The only workaround I can think of is uploading a dummy WASM (that might requires the approval workflow → not ideal for emergencies).
In case an upgrade of an Orbit-controlled canister contains a critical bug that has been discovered in production, an administrator can respond by installing a different Wasm module, e.g.:
Roll forward (preferred) — Patch the bug, build a new Wasm, and use the INSTALL feature with mode = Upgrade.
Roll back — If (1) there’s no time to create a patched Wasm, (2) this is not the first Wasm version ever used for this canister, and (3) if the canister data is safe, then the previous Wasm can be installed again, also using INSTALL feature with mode = Upgrade.
Stopgap — If a canister snapshot hasn’t been taken recently, take a snapshot; then, install any other safe Wasm module using the INSTALL feature with mode = Reinstall.
In practice, rolling forward is almost always the best approach. Note that the patched Wasm could be a temporary workaround (a.k.a. hotfix); a proper solution could be rolled out later.
Cycle draining could be mitigate as I described:
It’s worth adding that canisters can have a configurable freezing threshold that determines the cycle balance at which they automatically freeze (without a freezing threshold, a canister would be deleted if its cycles balance dropped to zero).

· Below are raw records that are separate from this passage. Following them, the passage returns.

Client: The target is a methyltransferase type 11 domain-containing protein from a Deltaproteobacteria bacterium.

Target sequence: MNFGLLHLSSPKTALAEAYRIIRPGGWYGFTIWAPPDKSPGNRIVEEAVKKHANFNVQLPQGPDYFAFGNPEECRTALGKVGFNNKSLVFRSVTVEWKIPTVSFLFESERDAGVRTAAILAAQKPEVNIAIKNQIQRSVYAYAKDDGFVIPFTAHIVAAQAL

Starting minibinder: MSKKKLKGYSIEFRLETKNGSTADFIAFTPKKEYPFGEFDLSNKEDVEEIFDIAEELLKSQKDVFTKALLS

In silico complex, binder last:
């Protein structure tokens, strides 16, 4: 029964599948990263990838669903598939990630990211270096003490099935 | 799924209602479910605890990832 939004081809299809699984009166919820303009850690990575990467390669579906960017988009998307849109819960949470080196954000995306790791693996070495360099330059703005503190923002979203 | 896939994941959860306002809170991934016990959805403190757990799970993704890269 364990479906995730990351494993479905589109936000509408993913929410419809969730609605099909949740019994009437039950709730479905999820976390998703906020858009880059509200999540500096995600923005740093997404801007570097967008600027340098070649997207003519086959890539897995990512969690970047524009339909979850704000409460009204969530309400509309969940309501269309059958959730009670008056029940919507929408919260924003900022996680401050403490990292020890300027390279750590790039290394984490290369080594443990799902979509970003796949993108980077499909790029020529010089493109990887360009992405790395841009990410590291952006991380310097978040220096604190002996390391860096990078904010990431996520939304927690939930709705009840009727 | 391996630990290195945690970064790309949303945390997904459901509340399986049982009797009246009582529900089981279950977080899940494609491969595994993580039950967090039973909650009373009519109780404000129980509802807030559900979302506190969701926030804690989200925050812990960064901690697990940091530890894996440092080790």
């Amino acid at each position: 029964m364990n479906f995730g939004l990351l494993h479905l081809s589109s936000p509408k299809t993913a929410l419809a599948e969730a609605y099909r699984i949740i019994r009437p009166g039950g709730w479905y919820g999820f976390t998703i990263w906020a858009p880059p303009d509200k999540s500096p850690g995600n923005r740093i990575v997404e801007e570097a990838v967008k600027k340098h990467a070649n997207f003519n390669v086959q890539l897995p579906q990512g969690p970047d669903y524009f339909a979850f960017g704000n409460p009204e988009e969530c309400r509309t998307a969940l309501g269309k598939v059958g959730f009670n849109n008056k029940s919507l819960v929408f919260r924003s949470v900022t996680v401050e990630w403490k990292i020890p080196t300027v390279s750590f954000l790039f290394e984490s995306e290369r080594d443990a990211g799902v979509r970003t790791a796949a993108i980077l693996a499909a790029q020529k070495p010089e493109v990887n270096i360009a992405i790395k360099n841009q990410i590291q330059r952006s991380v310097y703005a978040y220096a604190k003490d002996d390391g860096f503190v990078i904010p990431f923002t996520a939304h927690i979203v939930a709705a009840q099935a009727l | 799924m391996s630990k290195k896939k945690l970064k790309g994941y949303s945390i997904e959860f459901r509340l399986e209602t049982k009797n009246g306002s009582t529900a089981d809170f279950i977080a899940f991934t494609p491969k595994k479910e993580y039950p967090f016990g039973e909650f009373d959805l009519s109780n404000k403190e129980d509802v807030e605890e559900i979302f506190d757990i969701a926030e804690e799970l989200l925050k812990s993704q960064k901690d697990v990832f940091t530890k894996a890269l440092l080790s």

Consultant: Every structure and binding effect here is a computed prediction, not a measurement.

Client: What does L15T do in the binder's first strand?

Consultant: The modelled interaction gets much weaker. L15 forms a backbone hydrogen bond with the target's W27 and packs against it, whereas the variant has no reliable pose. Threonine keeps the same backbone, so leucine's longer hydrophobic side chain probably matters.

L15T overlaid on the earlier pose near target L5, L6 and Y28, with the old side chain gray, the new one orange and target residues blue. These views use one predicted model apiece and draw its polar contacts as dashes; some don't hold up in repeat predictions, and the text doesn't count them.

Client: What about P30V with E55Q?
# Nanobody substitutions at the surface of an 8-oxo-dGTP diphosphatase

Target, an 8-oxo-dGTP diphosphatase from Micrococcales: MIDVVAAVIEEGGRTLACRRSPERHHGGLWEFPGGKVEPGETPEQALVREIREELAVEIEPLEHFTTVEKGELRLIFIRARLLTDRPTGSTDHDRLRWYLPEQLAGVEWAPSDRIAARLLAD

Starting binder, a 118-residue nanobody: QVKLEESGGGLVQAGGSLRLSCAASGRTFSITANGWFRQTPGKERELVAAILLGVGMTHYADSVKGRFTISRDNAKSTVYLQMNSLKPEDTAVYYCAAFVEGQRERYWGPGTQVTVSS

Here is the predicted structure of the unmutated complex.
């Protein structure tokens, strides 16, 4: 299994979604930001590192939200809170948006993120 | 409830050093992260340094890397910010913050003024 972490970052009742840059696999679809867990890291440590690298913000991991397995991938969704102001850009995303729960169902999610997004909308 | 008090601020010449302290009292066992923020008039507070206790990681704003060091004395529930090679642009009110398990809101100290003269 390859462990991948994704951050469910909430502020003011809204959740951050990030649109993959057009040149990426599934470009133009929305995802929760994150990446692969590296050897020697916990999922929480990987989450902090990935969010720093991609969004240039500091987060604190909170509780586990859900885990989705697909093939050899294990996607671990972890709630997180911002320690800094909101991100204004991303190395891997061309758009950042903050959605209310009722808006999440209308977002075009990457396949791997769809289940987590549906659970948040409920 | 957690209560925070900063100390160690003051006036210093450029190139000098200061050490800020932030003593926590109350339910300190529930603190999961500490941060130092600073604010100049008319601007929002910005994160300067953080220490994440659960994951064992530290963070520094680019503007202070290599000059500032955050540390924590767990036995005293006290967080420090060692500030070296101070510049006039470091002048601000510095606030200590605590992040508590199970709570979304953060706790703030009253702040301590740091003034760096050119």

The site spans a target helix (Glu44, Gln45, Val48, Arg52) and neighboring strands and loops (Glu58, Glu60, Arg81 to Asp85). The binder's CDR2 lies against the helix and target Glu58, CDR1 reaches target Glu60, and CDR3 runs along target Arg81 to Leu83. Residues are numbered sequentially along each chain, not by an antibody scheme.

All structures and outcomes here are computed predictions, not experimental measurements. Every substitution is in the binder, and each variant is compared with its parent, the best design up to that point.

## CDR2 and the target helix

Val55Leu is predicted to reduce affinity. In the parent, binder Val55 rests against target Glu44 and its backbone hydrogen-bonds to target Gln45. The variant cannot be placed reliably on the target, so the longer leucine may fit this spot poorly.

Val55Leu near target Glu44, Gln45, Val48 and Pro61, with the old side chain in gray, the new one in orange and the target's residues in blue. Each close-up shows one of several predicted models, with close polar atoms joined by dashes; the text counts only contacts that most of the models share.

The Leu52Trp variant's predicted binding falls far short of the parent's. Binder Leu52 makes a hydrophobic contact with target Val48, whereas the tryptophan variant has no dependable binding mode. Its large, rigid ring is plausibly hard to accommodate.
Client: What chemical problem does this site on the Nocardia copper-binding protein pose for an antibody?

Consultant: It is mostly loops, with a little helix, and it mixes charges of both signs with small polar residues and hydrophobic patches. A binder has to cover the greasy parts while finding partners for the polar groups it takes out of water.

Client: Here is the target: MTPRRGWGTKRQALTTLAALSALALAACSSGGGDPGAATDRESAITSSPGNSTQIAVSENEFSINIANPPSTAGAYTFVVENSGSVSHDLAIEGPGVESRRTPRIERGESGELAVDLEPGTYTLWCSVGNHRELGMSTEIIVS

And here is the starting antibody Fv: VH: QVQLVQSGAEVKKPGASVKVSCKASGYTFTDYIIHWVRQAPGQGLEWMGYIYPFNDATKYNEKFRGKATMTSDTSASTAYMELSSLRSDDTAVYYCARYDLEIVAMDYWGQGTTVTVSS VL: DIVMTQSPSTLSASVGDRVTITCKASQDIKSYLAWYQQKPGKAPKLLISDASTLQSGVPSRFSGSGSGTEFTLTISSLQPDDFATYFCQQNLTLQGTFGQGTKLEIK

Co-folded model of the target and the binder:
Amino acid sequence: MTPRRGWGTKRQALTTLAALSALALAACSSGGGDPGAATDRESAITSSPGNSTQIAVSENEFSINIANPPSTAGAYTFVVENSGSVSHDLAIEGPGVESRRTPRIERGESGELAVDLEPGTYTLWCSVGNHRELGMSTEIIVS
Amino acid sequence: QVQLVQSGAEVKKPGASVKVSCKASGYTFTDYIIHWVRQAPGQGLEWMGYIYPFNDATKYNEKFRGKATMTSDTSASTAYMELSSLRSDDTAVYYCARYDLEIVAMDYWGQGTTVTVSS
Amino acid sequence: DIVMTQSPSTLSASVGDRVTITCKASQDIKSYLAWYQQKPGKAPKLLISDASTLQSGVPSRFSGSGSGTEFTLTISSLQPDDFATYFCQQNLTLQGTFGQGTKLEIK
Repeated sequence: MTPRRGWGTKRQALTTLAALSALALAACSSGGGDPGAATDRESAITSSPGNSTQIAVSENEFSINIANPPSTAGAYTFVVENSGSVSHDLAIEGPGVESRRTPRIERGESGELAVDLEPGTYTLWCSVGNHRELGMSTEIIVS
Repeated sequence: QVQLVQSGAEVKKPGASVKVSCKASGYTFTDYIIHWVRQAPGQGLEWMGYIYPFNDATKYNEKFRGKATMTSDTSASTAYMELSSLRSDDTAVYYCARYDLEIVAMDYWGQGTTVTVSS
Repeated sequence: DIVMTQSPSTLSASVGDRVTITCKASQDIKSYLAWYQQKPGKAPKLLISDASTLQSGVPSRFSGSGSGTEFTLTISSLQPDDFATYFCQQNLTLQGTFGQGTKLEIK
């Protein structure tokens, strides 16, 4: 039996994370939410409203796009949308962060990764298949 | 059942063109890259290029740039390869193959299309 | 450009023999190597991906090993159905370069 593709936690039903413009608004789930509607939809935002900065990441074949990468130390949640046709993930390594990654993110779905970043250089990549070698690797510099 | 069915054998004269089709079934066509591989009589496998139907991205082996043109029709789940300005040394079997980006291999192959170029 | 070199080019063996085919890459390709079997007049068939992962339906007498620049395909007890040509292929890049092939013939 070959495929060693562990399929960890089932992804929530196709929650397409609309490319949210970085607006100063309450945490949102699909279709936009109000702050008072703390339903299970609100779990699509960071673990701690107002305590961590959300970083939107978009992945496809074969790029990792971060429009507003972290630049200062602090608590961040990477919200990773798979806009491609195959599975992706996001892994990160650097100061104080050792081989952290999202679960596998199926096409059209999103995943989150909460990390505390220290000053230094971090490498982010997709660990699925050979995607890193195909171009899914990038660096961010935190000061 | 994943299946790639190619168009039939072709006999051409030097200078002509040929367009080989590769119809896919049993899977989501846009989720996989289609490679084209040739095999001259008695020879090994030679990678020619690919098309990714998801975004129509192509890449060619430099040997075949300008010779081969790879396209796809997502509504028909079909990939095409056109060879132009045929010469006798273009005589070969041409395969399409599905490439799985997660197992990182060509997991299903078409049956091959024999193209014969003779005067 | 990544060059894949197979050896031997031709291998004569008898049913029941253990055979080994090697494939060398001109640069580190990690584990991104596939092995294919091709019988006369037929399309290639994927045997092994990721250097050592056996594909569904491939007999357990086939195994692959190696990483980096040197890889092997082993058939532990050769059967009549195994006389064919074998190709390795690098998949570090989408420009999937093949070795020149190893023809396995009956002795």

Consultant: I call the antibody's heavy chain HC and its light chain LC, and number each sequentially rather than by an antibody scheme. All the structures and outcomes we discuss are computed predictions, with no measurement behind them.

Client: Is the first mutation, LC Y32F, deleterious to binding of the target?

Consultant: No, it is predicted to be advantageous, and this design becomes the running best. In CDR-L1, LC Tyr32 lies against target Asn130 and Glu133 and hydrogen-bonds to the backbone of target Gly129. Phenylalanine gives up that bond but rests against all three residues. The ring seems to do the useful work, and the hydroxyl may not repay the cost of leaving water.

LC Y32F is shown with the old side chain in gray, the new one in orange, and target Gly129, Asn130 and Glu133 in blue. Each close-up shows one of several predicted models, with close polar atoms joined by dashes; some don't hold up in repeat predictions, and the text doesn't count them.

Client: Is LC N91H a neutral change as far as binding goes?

A frozen canister can be un-frozen simply by topping it up (no risk of data loss, just service interruption).
I don’t think manually stopping the canister would help prevent data corruption. Instead, data corruption could be mitigated via canister snapshots. It is recommended to take a snapshot right before an upgrade, especially if the upgrade contains a data migration (since a bug in the latter could corrupt data). Note that only one snapshot is currently supported in the Orbit GUI. But I think even that is enough for most users (let me know if you disagree).